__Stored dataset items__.
════════

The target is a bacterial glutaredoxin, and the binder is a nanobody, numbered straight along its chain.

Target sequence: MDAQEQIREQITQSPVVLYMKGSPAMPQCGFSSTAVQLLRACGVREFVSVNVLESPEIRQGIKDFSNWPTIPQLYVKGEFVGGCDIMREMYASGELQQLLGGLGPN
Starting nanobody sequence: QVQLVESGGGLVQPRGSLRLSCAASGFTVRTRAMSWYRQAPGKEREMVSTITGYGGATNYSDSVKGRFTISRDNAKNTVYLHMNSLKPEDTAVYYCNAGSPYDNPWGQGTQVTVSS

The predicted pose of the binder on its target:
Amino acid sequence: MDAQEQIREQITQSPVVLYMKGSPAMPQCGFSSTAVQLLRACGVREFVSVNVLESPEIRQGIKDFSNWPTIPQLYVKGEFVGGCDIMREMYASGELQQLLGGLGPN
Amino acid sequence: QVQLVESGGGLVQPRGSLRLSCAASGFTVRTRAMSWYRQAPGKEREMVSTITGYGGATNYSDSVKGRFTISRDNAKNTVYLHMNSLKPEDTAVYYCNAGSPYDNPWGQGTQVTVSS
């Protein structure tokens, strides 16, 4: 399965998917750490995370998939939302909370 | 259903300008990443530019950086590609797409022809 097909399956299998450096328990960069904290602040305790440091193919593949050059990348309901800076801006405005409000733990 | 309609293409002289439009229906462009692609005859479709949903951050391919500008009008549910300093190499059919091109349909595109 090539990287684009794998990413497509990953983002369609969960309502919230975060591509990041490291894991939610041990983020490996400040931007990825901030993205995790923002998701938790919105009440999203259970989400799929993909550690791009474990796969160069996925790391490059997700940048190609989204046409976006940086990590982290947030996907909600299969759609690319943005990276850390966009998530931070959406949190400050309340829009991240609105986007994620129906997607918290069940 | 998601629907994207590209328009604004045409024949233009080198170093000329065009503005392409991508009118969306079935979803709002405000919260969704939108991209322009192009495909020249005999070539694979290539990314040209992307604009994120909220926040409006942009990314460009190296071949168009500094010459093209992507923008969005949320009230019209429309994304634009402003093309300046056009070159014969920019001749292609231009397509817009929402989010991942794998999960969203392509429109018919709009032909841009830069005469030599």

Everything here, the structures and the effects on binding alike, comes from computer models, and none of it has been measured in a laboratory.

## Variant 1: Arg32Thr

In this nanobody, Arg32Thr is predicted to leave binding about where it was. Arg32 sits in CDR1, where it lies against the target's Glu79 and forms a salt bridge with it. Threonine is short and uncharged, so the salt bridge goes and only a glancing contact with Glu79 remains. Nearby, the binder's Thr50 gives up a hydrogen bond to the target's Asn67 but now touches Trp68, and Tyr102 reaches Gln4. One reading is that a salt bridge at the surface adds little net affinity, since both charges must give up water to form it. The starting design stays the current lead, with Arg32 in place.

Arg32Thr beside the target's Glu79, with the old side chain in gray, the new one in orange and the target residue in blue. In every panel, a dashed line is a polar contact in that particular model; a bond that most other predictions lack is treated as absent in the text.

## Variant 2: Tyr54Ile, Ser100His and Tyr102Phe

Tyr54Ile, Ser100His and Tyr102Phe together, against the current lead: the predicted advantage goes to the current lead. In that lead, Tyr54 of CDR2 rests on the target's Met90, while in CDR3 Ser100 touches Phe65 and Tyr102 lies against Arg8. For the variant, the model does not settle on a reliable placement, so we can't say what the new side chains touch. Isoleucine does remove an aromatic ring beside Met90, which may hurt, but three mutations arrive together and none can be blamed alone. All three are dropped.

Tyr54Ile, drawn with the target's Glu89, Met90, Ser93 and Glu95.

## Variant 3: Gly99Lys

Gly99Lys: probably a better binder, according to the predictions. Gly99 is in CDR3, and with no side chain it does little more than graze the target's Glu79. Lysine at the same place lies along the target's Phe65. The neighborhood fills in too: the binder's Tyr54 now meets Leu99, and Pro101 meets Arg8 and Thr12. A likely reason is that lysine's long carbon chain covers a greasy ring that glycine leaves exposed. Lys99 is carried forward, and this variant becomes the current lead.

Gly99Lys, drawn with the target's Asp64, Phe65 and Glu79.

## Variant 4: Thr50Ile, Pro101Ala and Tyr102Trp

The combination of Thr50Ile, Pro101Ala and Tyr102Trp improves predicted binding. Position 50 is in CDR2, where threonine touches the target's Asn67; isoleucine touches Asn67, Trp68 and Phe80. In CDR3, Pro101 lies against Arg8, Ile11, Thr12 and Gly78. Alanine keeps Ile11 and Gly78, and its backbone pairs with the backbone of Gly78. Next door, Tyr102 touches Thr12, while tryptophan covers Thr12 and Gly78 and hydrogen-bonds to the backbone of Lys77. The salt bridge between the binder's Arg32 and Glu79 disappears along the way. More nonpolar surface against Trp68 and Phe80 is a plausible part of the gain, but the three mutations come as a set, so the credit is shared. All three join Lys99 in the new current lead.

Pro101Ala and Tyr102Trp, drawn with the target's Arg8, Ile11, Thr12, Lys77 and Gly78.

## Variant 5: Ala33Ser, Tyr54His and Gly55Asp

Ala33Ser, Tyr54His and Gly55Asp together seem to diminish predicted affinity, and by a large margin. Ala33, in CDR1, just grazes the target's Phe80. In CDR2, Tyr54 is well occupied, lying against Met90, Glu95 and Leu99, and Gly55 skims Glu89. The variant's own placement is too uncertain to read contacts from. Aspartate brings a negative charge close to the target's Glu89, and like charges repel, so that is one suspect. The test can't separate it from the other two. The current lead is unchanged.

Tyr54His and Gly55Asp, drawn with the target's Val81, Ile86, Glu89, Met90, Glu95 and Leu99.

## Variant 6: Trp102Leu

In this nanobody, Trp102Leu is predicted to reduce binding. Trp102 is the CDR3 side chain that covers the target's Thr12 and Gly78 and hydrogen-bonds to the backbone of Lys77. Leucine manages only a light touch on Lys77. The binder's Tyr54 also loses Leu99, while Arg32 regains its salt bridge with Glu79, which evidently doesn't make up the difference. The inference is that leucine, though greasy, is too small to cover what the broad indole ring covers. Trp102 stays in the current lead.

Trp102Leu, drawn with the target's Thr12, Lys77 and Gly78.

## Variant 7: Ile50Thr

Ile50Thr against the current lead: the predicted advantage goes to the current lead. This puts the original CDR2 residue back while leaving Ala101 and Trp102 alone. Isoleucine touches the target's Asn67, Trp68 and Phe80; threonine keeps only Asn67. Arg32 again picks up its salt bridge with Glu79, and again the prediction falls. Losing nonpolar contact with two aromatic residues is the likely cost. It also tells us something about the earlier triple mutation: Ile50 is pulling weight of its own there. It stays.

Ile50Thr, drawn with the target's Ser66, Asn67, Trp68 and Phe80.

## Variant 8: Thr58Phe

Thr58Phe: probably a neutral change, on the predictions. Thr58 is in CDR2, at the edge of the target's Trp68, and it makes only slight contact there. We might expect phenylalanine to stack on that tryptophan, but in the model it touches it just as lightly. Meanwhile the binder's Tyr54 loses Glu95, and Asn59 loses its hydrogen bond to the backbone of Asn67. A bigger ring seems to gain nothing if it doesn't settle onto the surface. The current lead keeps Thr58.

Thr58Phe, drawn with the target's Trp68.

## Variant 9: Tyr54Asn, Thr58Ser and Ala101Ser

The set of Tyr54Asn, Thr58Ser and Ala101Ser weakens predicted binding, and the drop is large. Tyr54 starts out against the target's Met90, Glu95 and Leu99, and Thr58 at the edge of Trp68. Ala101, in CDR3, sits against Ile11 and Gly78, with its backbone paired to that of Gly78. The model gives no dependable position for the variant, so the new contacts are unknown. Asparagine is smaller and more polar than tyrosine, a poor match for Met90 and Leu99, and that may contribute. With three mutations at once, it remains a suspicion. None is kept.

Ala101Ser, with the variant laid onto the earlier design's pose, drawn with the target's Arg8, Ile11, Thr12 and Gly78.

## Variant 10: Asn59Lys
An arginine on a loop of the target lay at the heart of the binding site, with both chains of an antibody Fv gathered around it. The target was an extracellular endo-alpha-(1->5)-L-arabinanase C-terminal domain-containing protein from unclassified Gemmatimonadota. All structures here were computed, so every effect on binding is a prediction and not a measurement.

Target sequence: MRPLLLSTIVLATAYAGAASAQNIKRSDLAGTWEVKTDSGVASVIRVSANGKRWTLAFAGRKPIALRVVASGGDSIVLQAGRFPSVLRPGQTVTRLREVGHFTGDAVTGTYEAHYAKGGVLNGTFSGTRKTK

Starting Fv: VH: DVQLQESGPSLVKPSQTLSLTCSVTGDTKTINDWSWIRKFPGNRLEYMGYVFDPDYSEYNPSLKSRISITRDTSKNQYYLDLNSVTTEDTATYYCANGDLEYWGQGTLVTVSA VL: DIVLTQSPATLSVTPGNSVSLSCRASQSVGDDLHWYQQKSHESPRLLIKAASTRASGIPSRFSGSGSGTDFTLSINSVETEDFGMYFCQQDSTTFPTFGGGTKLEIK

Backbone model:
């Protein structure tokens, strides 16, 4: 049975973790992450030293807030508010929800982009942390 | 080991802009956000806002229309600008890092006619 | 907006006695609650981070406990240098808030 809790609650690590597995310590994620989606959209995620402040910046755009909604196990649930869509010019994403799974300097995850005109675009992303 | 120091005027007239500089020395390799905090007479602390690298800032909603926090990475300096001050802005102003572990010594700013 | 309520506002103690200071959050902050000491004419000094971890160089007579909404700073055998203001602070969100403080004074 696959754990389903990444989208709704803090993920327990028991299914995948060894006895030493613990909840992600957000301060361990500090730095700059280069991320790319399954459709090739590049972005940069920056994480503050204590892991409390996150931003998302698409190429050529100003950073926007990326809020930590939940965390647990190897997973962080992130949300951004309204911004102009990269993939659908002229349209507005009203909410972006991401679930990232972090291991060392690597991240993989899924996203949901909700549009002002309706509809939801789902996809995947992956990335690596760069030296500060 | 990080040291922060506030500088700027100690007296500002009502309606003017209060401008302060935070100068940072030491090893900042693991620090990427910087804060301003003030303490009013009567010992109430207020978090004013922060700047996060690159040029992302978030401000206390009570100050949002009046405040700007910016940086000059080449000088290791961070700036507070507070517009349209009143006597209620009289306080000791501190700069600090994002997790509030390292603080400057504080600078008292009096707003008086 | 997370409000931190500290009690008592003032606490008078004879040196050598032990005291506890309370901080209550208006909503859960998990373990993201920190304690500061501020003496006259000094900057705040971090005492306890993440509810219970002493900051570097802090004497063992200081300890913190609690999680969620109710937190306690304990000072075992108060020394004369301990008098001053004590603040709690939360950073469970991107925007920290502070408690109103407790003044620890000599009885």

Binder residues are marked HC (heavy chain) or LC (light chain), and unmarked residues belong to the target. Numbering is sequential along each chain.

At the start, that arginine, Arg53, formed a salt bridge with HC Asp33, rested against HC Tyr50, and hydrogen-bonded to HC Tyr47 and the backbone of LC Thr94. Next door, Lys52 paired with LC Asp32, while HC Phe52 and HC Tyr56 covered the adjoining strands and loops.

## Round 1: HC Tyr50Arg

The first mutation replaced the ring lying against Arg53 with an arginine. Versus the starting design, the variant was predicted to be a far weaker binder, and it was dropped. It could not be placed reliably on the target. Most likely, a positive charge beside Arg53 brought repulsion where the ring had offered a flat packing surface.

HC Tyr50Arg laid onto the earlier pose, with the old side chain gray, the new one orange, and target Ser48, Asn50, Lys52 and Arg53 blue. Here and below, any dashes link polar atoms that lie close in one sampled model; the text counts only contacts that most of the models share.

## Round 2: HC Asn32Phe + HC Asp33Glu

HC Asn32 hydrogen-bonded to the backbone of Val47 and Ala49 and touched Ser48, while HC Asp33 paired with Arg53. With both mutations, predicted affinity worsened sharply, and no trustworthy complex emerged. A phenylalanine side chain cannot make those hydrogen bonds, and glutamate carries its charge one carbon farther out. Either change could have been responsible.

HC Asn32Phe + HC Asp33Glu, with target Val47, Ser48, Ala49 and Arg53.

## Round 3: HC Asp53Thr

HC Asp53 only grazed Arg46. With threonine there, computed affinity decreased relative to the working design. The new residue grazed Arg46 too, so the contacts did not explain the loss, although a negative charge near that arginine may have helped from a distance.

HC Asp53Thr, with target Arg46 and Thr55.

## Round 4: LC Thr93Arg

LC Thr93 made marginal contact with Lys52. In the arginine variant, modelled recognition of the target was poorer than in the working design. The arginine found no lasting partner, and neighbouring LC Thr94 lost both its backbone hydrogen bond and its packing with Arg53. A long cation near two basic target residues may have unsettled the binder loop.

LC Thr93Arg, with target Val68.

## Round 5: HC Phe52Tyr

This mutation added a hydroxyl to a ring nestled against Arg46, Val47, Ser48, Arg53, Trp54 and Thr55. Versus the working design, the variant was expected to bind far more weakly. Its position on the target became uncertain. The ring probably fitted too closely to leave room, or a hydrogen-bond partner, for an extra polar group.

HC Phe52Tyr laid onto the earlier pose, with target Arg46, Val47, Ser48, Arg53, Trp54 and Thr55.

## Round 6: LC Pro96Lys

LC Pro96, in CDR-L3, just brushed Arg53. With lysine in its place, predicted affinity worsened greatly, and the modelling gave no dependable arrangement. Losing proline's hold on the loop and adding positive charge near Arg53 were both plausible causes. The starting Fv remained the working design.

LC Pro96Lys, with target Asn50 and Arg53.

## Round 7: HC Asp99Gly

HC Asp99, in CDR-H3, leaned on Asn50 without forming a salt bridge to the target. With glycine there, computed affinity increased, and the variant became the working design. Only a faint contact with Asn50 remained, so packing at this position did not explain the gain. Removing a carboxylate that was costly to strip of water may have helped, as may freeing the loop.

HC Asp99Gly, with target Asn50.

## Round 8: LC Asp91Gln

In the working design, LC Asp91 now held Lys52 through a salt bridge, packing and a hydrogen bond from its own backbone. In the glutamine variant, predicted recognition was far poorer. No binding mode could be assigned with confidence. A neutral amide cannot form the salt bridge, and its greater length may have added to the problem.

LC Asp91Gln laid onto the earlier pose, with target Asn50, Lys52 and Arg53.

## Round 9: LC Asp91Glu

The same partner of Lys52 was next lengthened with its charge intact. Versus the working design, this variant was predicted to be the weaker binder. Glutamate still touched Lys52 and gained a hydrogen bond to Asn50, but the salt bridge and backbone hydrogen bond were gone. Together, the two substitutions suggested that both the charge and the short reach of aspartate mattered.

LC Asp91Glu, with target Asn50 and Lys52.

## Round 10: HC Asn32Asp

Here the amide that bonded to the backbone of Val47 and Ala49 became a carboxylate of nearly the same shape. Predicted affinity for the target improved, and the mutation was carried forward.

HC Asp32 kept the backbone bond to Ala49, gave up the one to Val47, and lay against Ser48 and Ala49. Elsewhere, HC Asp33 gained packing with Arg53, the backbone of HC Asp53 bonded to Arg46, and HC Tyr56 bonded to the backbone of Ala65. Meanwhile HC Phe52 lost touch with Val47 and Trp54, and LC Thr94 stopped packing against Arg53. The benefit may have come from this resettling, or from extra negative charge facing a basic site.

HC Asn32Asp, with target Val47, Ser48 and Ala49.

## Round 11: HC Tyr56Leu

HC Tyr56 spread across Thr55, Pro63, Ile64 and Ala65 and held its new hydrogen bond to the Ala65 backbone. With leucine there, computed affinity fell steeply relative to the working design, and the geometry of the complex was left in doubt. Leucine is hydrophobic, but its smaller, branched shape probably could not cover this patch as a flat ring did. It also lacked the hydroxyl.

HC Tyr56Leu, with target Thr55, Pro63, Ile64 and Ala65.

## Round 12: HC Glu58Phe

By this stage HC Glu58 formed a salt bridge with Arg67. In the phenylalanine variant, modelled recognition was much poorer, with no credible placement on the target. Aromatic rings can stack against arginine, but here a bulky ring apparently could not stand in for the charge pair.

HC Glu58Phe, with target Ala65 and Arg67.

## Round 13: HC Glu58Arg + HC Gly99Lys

════════

__TASK DESCRIPTION__.
What is asked for is an exact copy of the lines above from the one containing "## Round 7: HC Asp99Gly" through the one containing "HC Asp99Gly, with target Asn50.", and only those.

__SOLUTION__.
## Round 7: HC Asp99Gly

HC Asp99, in CDR-H3, leaned on Asn50 without forming a salt bridge to the target. With glycine there, computed affinity increased, and the variant became the working design. Only a faint contact with Asn50 remained, so packing at this position did not explain the gain. Removing a carboxylate that was costly to strip of water may have helped, as may freeing the loop.

HC Asp99Gly, with target Asn50.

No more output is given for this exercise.